Ihre Tochter Romy habe sie schließlich mit einer Weinrebe überrascht, erzählt das Ehepaar. Gerd Sandstede pflanzte den gut einen halben Meter großen Stamm im Garten an. „Ich dachte damals, dass es nie was werden wird“, meint Elfriede Sandstede und schmunzelt. Doch es sollte anders kommen.

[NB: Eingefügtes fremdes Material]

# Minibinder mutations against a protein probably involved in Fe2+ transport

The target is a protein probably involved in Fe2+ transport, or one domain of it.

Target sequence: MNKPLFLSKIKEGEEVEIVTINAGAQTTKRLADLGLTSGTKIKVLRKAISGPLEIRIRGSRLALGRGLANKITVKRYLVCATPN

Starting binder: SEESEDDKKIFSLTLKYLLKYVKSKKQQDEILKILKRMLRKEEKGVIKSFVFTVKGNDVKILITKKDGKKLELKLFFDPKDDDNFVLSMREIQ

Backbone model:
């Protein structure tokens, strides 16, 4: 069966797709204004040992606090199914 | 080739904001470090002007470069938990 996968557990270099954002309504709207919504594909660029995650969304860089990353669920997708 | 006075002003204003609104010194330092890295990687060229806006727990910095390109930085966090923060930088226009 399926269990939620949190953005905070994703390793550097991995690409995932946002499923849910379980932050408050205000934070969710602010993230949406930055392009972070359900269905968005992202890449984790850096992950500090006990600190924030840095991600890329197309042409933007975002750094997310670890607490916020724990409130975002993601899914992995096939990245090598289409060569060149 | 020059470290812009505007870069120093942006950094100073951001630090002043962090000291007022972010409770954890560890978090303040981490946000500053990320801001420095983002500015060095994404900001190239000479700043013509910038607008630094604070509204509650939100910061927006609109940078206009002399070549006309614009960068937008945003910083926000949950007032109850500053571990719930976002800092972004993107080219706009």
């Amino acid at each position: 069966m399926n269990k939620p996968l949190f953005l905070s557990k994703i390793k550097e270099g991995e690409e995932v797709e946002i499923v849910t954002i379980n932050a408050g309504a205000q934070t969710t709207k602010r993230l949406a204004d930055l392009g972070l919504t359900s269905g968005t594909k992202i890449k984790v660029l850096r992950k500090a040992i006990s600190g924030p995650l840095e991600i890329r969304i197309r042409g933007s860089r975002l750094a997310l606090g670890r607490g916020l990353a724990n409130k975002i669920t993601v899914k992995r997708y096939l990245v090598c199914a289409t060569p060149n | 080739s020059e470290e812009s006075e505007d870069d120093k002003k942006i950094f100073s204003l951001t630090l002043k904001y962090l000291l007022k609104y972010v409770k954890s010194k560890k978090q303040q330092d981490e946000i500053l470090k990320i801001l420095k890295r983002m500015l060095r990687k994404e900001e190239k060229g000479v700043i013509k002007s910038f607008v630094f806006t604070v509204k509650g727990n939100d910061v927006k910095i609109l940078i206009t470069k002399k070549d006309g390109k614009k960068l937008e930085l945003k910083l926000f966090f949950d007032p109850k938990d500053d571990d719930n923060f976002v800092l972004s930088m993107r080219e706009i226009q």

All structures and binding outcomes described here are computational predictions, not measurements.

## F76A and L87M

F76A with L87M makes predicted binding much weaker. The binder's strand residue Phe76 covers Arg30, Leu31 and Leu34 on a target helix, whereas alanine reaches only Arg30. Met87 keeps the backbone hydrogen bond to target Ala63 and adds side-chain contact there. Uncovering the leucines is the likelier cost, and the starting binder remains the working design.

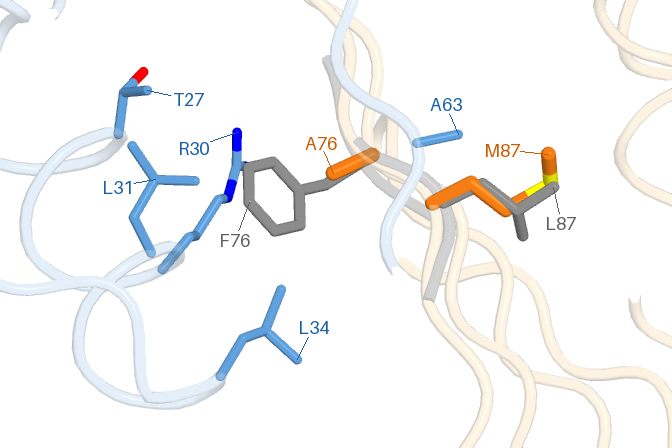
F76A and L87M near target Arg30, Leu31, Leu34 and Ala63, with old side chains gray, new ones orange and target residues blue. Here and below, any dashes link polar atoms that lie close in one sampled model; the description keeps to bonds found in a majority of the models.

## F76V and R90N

Heute sind die Triebe gut 25 Meter lang und schlängeln sich quer über das Kunststoffdach der Außenterrasse. Eine gute Traube müsse „richtig dick und grün sein“, erklärt Gerd Sandstede. „Wichtig ist viel Sonne und Wärme.“ Auf dem sauren Moorboden wachse der Wein gut, sagt er. „Es macht mir einfach Spaß“, beschreibt Gerd Sandstede seine Freude am Weinanbau.


Gemeinsam mit seinem guten Freund Peter Köpf, ebenfalls Mitglied des Shanty-Chores, erntet der 84-Jährige die Trauben. Gerd Sandstedes Freund verarbeite dann für ihn die Trauben zu Weißwein. Der Wein sei neben dem Gesang zu einem Hobby geworden, erzählt Gerd Sandstede.

„Vor zwei Jahren hatten wir 70 Liter Wein“, sagt er. Es habe auch schon ein Jahr gegeben, in denen 120 Liter zusammengekommen waren. „Der Wein schmeckt lecker“. Ebenso wie die Trauben, sagt auch seine Frau Elfriede. Der Wein sei lieblich „und sieht richtig golden aus“, meint Gerd Sandstede und holt eine Flasche aus dem Keller.

Passend zur Moorlandschaft habe er seinem Wein den Namen „Moor-Rebe Gold“ gegeben. Zwar seien sie beide seit 43 Jahren im Weinclub Barßel, sagt Elfriede Sandstede. Doch viel Wein trinke das Ehepaar selbst eher nicht.

Vermarkten wolle er den Wein aus seinem Garten nicht, meint Gerd Sandstede. Vielmehr freue es ihn, wenn Bekannten und Freunden der Wein schmecke. „Natürlich ist man da schon stolz“, meint der 84-Jährige.